The acquisition seeks to strengthen DataBank’s co-location, connectivity and managed services prowess, in a bid to expand their national footprint.
U.S.-based data center company DataBank have acquired Indiana based competitor LightBound for an undisclosed amount. With this acquisition deal, DataBank seeks to fortify their co-location, managed service and connectivity capabilities in a bid to expand their product portfolio and expand their footprint across the U.S.
With the rise of cloud-based services, DataBank say that data centers have become a prime asset for enterprises of all shapes and sizes. They say that from security to connectivity, data centers in the U.S. market provide enterprises with services customized for each and every enterprise.
In order to differentiate from most data centers in the market, DataBank say that they chose LightBound over others because of their unique combination that provides connectivity, managed security and co-location services. By acquiring LightBound, DataBank claim that they will be able to take a customer-centric approach when it comes to facilitating data center services.

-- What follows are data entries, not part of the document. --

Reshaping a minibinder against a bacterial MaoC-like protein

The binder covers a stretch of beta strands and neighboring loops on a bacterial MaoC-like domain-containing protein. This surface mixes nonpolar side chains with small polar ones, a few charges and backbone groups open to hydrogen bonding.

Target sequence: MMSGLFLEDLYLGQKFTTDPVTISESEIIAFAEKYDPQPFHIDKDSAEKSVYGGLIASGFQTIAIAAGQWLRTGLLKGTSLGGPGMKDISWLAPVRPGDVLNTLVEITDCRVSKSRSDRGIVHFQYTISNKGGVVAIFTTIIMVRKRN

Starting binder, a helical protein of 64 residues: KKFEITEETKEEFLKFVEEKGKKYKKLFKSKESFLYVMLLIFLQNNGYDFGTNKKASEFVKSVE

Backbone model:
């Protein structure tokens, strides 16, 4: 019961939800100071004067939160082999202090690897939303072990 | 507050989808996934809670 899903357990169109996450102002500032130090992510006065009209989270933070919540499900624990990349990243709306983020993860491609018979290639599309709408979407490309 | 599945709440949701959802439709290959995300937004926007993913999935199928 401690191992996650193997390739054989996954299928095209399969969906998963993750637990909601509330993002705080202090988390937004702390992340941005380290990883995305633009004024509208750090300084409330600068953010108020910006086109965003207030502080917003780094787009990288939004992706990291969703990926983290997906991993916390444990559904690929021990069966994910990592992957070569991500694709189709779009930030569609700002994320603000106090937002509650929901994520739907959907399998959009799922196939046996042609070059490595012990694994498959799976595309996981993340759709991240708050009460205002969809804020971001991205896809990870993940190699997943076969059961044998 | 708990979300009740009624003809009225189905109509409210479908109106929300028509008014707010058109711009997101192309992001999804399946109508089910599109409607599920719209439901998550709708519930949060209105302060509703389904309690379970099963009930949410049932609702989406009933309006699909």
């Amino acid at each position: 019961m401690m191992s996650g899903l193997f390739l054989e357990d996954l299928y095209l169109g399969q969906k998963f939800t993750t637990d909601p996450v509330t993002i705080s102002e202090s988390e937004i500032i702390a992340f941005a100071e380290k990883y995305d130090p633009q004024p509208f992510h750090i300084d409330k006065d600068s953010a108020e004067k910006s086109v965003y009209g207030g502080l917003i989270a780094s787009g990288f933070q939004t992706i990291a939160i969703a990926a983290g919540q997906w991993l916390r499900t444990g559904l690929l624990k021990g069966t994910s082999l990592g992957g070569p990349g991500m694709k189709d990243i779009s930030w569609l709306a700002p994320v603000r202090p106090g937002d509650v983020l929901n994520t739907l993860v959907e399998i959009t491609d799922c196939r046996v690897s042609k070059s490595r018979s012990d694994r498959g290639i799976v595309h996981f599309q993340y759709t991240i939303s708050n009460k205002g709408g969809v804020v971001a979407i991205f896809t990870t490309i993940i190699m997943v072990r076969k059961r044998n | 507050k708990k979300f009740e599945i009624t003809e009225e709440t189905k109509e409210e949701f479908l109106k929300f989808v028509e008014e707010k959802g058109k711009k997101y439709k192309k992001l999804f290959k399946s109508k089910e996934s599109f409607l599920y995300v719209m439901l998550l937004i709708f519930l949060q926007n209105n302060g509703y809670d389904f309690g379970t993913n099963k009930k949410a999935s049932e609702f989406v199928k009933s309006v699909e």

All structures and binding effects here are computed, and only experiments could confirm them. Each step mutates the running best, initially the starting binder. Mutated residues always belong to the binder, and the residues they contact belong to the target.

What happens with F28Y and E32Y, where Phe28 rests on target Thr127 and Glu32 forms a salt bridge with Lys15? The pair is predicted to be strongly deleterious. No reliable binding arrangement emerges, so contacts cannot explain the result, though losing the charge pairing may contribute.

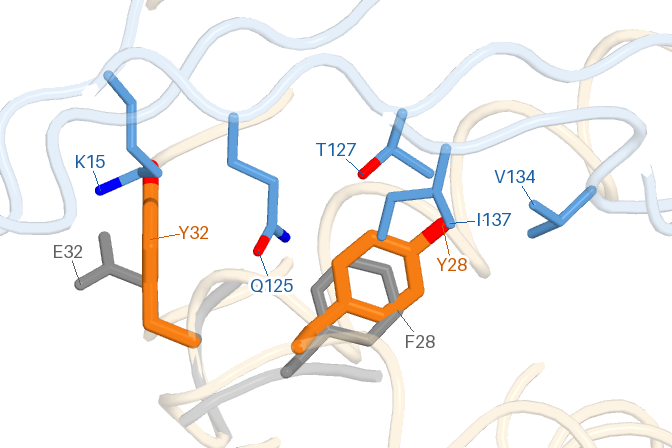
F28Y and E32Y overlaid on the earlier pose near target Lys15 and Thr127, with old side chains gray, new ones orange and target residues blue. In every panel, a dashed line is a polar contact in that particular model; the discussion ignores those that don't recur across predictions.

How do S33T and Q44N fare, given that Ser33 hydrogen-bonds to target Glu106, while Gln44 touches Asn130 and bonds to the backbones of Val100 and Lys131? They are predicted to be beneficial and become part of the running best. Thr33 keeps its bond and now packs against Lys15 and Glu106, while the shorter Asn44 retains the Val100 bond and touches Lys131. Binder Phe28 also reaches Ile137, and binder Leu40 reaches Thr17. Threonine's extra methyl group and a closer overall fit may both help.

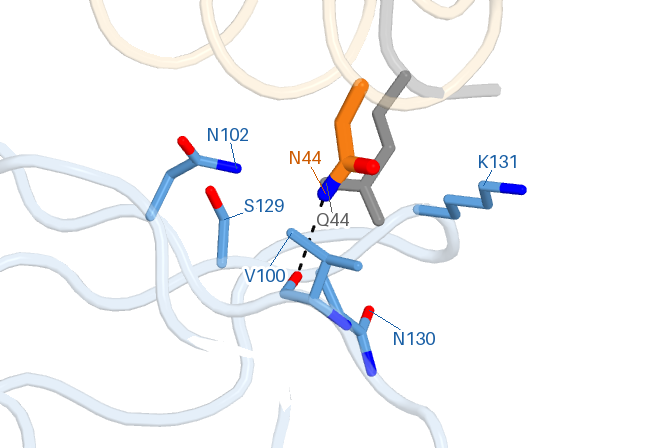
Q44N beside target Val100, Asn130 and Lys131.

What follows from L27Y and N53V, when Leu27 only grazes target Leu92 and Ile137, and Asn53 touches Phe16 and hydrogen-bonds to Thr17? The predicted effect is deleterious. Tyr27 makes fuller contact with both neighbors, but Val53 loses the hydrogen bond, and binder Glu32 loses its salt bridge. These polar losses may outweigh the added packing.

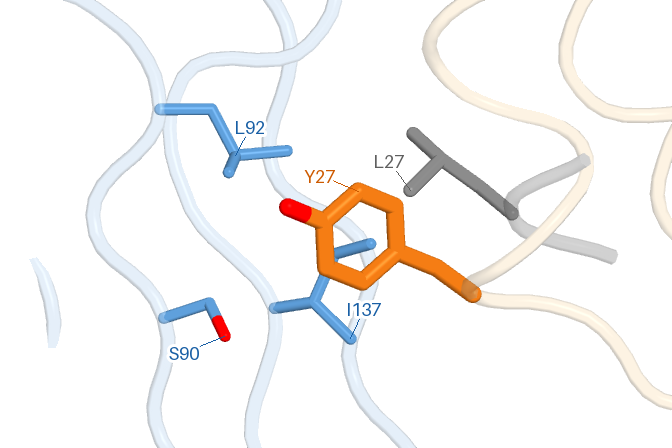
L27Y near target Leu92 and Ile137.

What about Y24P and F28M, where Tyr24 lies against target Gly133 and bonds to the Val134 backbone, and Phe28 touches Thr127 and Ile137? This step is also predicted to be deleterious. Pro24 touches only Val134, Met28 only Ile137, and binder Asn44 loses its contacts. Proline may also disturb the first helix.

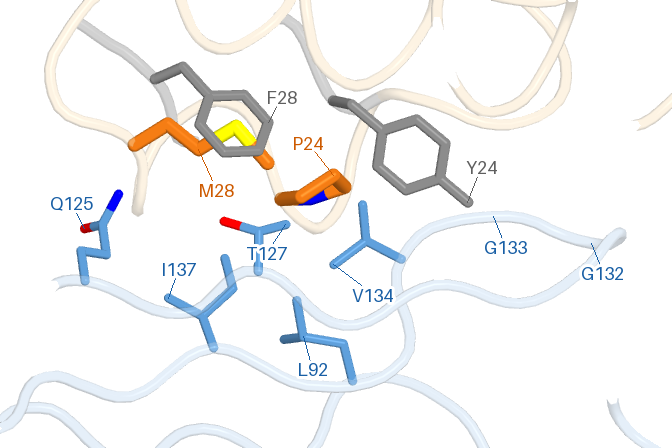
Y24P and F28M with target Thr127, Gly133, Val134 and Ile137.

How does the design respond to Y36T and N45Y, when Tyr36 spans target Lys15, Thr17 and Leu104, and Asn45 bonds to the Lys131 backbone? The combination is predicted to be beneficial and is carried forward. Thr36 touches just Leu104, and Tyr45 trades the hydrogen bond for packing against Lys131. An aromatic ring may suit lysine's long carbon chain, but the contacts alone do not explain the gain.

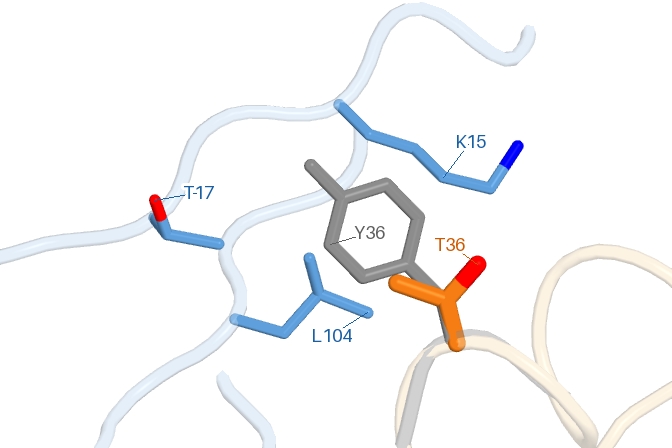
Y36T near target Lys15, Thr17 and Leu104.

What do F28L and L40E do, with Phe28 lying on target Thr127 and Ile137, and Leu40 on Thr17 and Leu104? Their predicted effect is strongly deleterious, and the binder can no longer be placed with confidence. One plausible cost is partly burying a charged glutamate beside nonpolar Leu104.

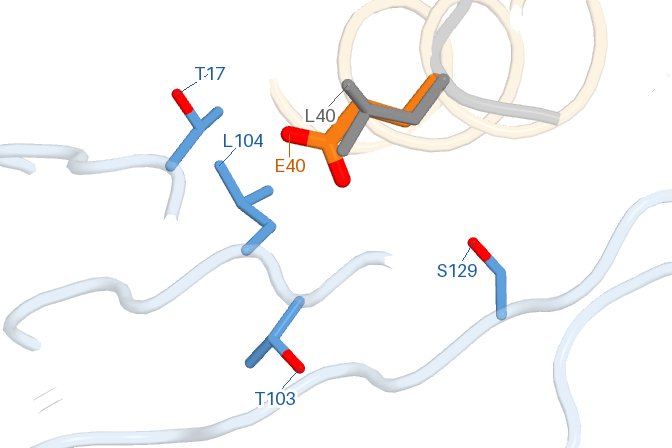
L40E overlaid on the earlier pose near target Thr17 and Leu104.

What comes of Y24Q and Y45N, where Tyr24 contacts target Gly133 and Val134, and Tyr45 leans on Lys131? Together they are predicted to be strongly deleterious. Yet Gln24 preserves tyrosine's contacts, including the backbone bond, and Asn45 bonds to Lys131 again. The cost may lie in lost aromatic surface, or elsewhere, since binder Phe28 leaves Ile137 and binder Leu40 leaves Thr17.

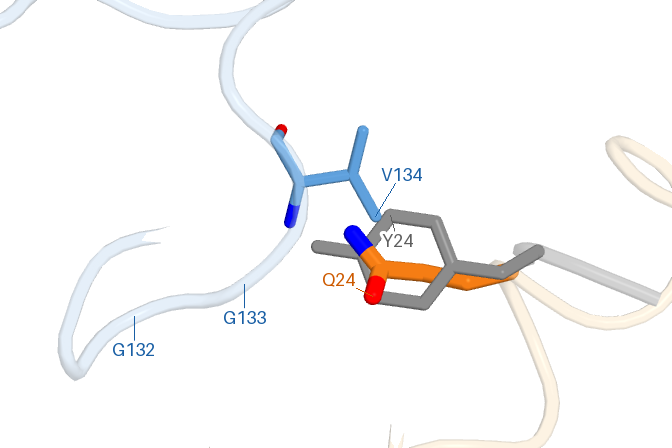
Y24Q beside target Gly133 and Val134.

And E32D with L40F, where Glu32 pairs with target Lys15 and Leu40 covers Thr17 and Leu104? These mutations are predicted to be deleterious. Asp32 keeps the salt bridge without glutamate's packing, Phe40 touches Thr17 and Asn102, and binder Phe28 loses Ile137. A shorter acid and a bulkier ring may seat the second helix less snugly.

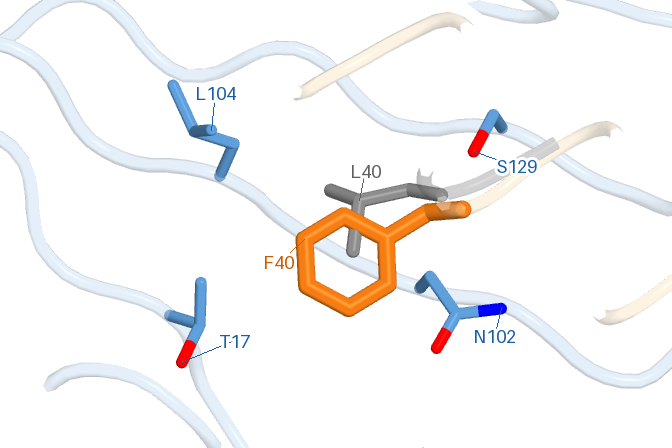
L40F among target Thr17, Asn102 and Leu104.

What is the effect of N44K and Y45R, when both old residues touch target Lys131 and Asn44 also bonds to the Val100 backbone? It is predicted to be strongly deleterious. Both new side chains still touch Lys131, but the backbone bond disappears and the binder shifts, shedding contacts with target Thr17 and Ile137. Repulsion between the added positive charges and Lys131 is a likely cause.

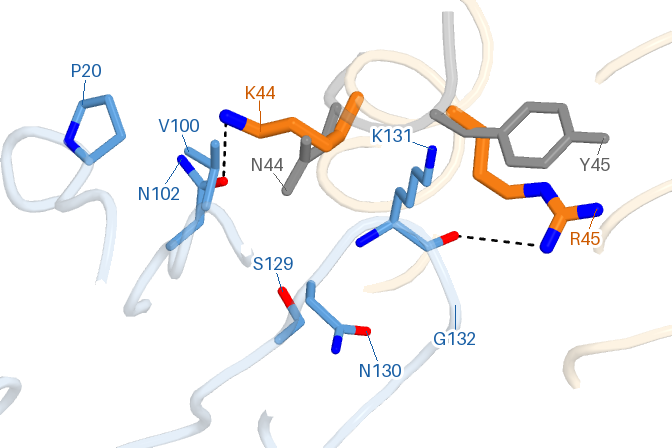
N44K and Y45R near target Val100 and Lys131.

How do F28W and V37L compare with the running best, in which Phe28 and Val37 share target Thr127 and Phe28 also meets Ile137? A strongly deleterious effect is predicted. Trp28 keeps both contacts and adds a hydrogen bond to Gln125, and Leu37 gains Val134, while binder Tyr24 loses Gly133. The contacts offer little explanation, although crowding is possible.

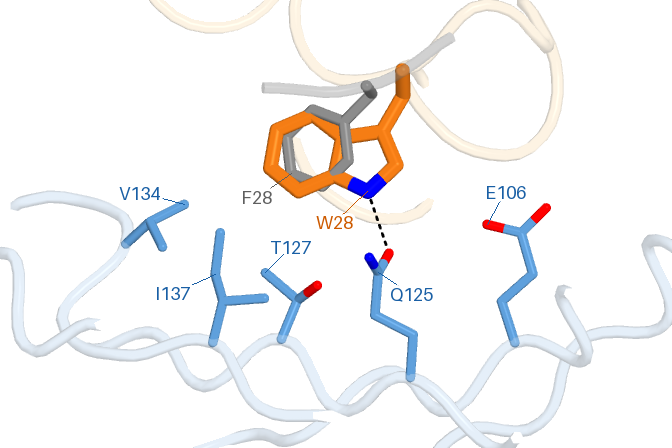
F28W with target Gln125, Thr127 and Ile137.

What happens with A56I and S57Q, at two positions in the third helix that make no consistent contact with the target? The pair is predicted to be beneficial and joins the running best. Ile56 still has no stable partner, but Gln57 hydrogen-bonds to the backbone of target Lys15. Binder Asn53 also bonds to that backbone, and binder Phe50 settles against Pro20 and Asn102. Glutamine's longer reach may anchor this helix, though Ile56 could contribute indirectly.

The LightBound acquisition, DataBank claim, has added two Indiana-based data centers to their portfolio with a space totaling 73,000 sq.feet. They say that these assets, built with state-of-the-art technology, will provide 9.5 MW of power to enterprises.
Jack Carr, CEO of LightBound claims, that their managed services coupled with a customer-centric approach will allow DataBank to entice a large number of customers across the Indiana belt. He says that this data center acquisition will provide services to a wide range of customers coming from healthcare, finance, government as well as telecommunication sectors.
In closing, DataBank said that their total data center tally comes to 17 across 9 U.S. markets. It will be interesting to see how the U.S. market reacts to this change, following Google’s data center expansion in Nevada.